**Exercise brief**
One range is to be output from the listing below, exactly as written: the line with "The target was" to the line with "The two are", both kept.

**Listed records**
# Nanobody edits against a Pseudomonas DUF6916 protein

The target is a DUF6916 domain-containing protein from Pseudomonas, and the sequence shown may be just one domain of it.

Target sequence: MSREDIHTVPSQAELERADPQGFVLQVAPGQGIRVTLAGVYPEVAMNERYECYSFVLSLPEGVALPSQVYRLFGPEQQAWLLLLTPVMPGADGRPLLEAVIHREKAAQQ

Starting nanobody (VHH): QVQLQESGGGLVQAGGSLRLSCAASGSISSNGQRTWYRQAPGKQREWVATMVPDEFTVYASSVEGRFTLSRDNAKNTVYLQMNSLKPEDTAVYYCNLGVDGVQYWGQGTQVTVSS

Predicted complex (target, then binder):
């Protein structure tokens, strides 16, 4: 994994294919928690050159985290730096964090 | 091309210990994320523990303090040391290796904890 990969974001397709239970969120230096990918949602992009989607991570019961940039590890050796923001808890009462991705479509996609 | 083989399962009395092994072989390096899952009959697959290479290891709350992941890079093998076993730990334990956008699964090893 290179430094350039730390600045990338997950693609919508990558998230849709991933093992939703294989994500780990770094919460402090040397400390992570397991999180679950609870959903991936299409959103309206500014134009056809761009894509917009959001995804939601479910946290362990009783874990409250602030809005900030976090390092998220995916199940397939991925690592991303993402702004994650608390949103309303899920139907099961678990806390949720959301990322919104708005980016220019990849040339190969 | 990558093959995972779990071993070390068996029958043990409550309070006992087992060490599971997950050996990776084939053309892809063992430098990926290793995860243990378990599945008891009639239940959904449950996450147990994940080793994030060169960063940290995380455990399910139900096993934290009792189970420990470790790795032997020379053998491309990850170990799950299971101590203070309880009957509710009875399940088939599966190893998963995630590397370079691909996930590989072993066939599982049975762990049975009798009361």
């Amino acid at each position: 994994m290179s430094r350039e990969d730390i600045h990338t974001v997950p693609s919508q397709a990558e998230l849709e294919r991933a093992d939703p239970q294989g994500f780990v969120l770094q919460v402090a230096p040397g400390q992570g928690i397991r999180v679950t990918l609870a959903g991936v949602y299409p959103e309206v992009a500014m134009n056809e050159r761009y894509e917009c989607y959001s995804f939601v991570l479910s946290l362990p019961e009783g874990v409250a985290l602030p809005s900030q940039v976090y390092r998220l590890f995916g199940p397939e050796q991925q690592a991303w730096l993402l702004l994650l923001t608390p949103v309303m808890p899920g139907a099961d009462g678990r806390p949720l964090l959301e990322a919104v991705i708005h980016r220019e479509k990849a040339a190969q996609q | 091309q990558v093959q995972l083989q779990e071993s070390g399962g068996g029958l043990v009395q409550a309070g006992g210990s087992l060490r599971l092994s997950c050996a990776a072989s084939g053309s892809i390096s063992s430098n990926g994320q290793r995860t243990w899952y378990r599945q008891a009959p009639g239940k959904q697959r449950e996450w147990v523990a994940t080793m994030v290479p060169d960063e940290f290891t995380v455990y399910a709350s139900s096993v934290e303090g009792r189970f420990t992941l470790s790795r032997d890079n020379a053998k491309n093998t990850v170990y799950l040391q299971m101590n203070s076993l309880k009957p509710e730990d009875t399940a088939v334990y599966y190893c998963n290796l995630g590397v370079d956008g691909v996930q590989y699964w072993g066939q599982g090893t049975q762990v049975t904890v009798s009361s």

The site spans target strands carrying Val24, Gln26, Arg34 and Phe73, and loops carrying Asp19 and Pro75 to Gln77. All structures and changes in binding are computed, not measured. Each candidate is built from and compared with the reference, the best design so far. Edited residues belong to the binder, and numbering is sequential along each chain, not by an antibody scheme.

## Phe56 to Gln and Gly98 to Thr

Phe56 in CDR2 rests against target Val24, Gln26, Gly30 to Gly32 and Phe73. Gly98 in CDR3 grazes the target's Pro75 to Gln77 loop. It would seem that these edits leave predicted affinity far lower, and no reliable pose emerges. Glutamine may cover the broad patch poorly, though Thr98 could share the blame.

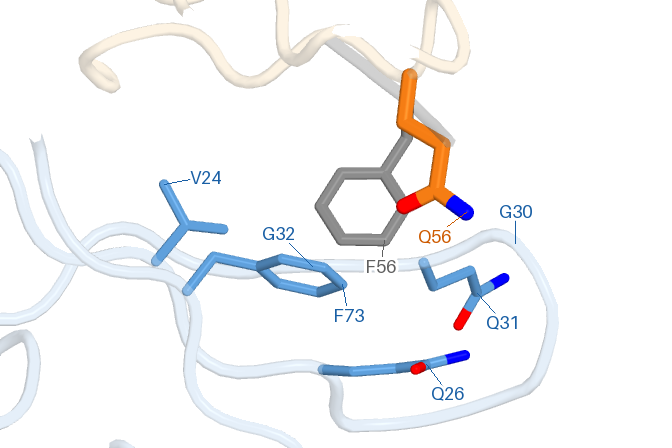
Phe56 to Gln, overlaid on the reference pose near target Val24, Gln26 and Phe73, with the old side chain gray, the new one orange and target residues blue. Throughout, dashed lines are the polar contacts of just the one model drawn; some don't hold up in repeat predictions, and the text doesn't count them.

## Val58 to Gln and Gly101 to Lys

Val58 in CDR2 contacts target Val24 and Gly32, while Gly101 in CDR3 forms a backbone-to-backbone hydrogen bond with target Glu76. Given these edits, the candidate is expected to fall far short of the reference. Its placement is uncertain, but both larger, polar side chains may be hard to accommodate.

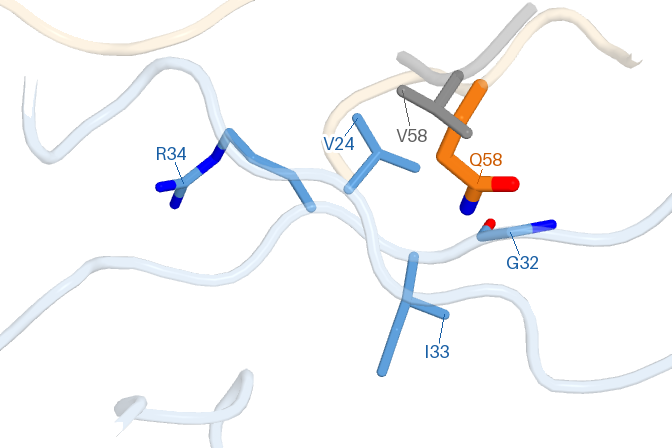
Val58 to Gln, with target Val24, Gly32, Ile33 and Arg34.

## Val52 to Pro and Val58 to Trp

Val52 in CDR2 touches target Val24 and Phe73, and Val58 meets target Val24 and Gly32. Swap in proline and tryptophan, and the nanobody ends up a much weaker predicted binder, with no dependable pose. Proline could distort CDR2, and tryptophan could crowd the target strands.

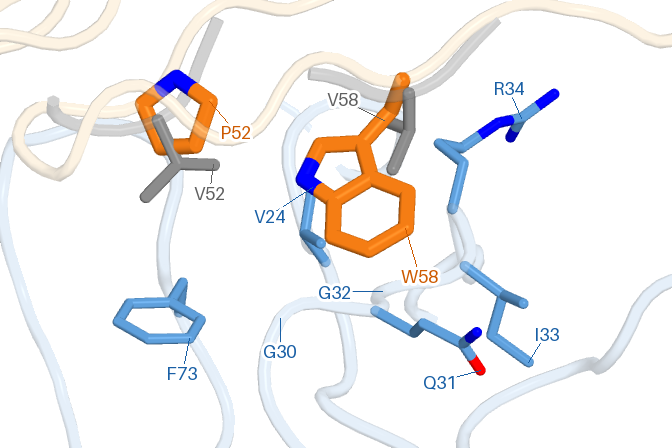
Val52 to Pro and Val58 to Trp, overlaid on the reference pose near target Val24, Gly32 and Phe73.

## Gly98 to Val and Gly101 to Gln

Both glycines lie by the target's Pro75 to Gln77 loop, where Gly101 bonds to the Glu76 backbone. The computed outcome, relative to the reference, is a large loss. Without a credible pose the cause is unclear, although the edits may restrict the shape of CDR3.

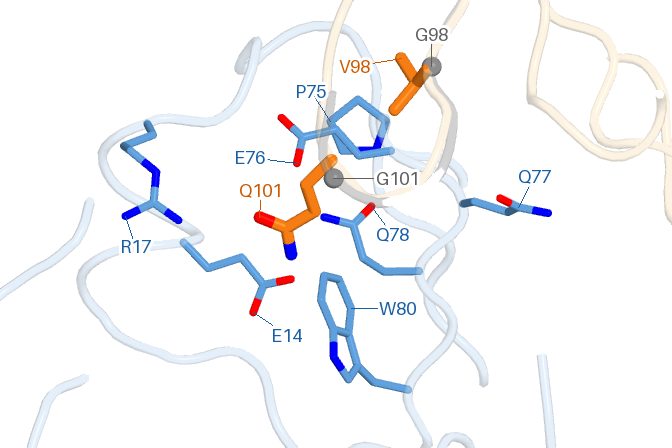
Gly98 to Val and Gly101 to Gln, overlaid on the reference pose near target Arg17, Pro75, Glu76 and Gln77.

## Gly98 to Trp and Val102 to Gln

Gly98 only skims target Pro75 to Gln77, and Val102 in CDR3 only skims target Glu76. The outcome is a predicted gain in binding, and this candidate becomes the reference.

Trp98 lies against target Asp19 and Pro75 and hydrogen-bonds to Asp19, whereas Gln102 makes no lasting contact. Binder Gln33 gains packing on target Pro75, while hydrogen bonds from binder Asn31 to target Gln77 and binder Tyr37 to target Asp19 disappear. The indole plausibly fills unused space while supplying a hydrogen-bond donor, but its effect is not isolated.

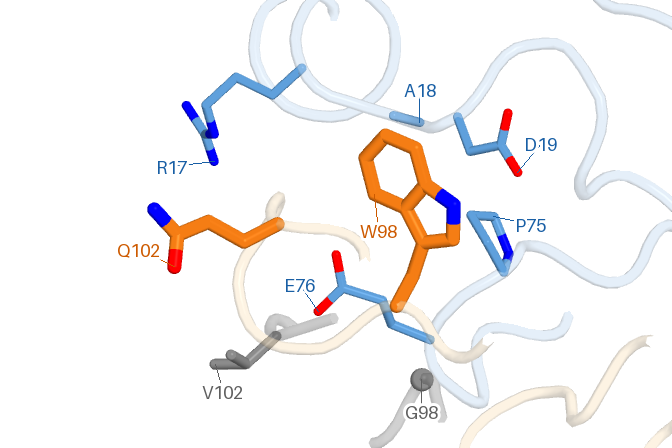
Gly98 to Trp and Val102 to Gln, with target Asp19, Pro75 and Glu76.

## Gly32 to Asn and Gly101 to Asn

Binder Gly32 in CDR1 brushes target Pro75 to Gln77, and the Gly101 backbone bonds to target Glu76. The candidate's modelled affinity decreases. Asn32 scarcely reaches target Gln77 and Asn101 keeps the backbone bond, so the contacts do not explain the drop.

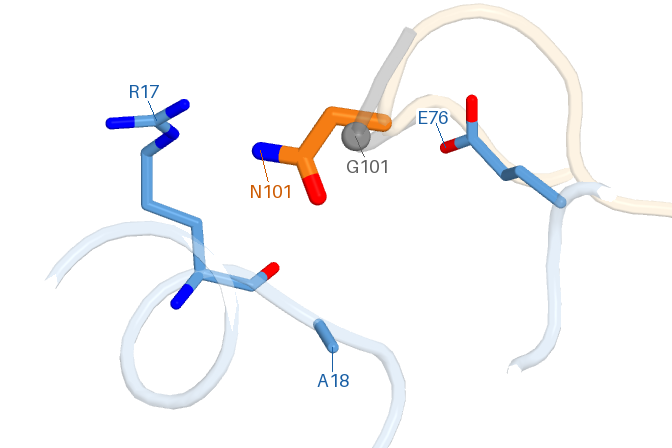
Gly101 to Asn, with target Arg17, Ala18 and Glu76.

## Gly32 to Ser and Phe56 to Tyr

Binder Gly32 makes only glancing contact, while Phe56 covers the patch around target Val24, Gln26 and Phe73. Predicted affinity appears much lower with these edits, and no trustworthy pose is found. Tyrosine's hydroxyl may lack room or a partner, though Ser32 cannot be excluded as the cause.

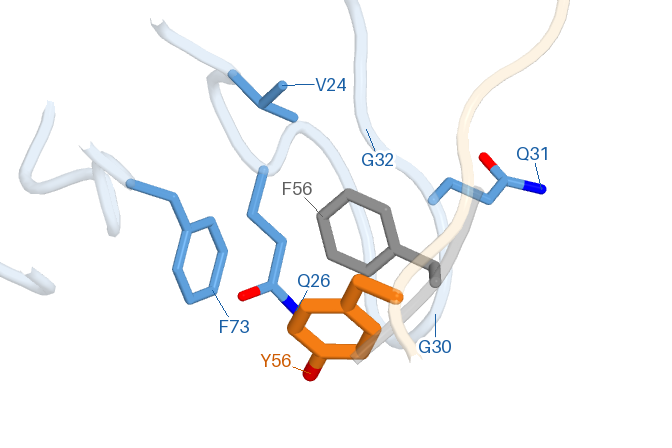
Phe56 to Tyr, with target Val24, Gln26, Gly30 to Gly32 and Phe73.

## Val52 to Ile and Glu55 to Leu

==

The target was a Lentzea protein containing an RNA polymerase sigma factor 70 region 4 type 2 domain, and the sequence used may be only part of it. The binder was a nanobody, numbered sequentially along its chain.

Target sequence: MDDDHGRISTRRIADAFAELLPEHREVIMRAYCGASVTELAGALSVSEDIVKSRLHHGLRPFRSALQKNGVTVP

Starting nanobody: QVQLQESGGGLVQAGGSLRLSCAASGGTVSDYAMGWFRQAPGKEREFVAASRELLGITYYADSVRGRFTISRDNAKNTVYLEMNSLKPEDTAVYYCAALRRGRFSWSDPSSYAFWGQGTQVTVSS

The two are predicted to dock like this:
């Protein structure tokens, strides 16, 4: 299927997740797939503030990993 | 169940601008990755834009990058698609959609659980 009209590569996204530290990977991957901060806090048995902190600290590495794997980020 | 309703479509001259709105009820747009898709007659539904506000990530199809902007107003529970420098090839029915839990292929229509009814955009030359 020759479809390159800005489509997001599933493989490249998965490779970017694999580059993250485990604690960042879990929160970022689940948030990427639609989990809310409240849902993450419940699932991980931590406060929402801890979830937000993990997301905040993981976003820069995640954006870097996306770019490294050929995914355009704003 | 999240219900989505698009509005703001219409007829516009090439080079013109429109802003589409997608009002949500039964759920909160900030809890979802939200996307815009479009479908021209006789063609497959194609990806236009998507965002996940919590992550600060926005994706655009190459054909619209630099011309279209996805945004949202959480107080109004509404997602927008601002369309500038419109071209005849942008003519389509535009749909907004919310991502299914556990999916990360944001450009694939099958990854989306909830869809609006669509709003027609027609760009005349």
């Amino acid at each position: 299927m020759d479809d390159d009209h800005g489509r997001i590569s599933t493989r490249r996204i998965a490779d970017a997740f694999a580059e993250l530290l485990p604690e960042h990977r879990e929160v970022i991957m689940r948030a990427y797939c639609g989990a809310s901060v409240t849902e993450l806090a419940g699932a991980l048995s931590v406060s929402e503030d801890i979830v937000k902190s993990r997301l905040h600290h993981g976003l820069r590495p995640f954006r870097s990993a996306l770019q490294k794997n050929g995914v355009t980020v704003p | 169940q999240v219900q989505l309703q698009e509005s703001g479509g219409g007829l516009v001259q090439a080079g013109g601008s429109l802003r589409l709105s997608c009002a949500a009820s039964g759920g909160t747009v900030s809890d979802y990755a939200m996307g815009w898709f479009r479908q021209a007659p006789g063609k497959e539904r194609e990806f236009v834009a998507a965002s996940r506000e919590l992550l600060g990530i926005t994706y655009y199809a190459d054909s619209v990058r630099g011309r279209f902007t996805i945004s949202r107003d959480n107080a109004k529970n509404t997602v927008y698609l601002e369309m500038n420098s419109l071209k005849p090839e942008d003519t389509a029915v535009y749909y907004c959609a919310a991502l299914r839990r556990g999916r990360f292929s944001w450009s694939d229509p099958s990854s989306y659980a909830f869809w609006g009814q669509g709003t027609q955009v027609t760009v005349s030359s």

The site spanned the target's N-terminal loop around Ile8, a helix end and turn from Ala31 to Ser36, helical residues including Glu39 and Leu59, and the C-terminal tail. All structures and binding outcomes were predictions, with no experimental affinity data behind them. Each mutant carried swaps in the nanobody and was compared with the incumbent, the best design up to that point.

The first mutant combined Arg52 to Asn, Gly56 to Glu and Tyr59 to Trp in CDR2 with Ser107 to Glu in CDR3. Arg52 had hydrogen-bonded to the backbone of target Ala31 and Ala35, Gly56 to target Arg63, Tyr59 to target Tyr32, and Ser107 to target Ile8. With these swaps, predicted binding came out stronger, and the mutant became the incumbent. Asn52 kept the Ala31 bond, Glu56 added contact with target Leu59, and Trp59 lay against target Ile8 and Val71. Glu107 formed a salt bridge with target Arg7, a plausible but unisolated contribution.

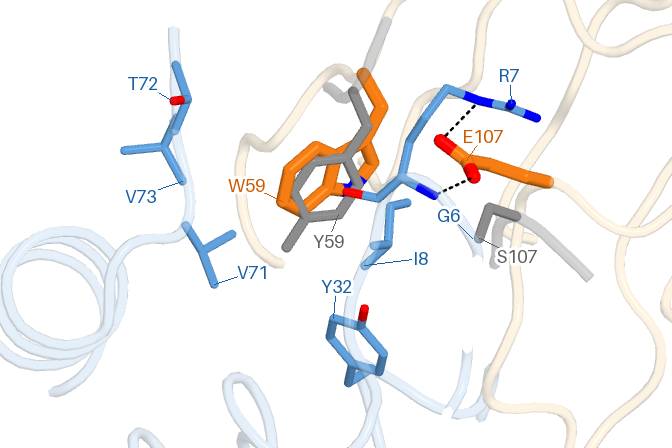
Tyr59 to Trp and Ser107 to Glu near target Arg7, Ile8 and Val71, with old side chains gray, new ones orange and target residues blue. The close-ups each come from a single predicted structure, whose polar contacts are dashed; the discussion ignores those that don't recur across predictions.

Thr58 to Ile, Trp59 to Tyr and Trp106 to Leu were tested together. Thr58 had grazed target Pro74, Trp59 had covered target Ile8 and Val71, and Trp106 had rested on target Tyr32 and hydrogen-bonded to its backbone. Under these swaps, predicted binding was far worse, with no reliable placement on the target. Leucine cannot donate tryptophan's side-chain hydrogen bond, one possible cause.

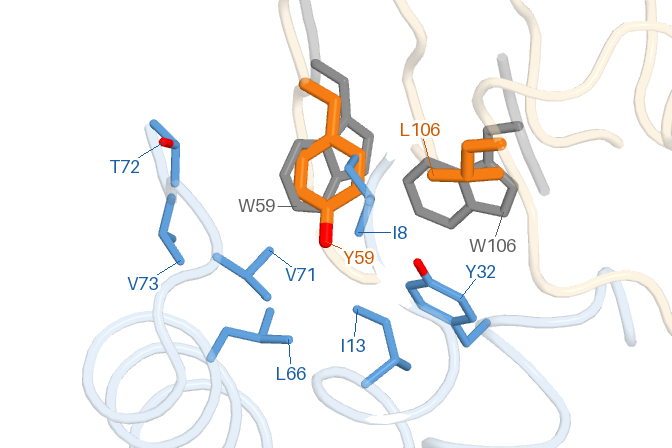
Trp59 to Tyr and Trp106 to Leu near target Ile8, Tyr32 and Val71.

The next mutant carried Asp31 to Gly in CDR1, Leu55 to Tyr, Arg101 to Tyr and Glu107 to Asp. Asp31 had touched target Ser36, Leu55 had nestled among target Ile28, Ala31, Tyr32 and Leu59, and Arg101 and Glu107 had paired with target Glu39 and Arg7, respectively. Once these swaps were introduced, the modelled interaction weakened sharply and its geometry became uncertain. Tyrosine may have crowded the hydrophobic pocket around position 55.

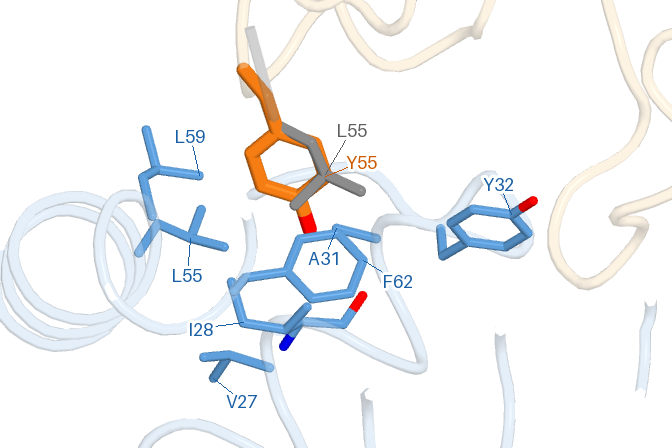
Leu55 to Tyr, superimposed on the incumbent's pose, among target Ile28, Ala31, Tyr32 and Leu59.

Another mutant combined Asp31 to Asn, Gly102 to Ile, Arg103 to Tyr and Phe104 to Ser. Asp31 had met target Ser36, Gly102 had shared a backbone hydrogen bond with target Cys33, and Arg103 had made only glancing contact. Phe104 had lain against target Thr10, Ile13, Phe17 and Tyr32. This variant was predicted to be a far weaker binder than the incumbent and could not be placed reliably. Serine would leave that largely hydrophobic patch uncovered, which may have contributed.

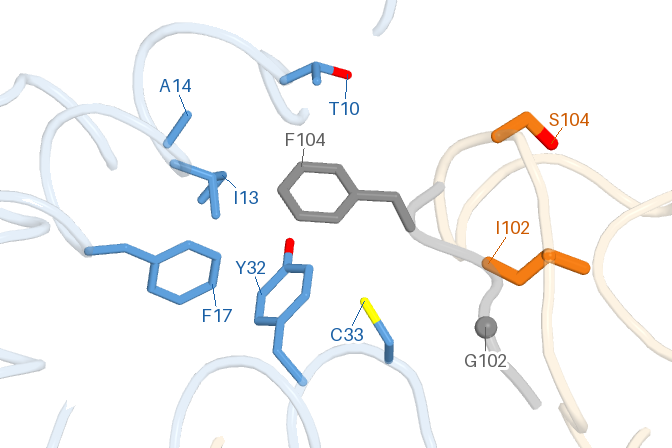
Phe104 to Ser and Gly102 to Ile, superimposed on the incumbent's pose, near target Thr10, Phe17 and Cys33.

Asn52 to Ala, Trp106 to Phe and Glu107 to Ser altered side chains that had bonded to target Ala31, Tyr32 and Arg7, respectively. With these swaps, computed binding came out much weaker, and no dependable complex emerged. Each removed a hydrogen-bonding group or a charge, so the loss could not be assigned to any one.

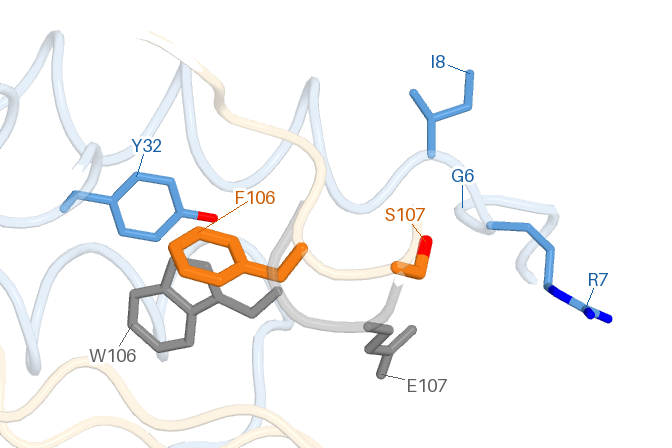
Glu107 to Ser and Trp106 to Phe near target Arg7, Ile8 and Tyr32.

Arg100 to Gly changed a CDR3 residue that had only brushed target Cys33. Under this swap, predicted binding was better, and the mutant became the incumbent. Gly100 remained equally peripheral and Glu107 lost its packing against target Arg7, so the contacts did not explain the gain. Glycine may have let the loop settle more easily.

**Finished task**
The target was a Lentzea protein containing an RNA polymerase sigma factor 70 region 4 type 2 domain, and the sequence used may be only part of it. The binder was a nanobody, numbered sequentially along its chain.

Target sequence: MDDDHGRISTRRIADAFAELLPEHREVIMRAYCGASVTELAGALSVSEDIVKSRLHHGLRPFRSALQKNGVTVP

Starting nanobody: QVQLQESGGGLVQAGGSLRLSCAASGGTVSDYAMGWFRQAPGKEREFVAASRELLGITYYADSVRGRFTISRDNAKNTVYLEMNSLKPEDTAVYYCAALRRGRFSWSDPSSYAFWGQGTQVTVSS

The two are predicted to dock like this:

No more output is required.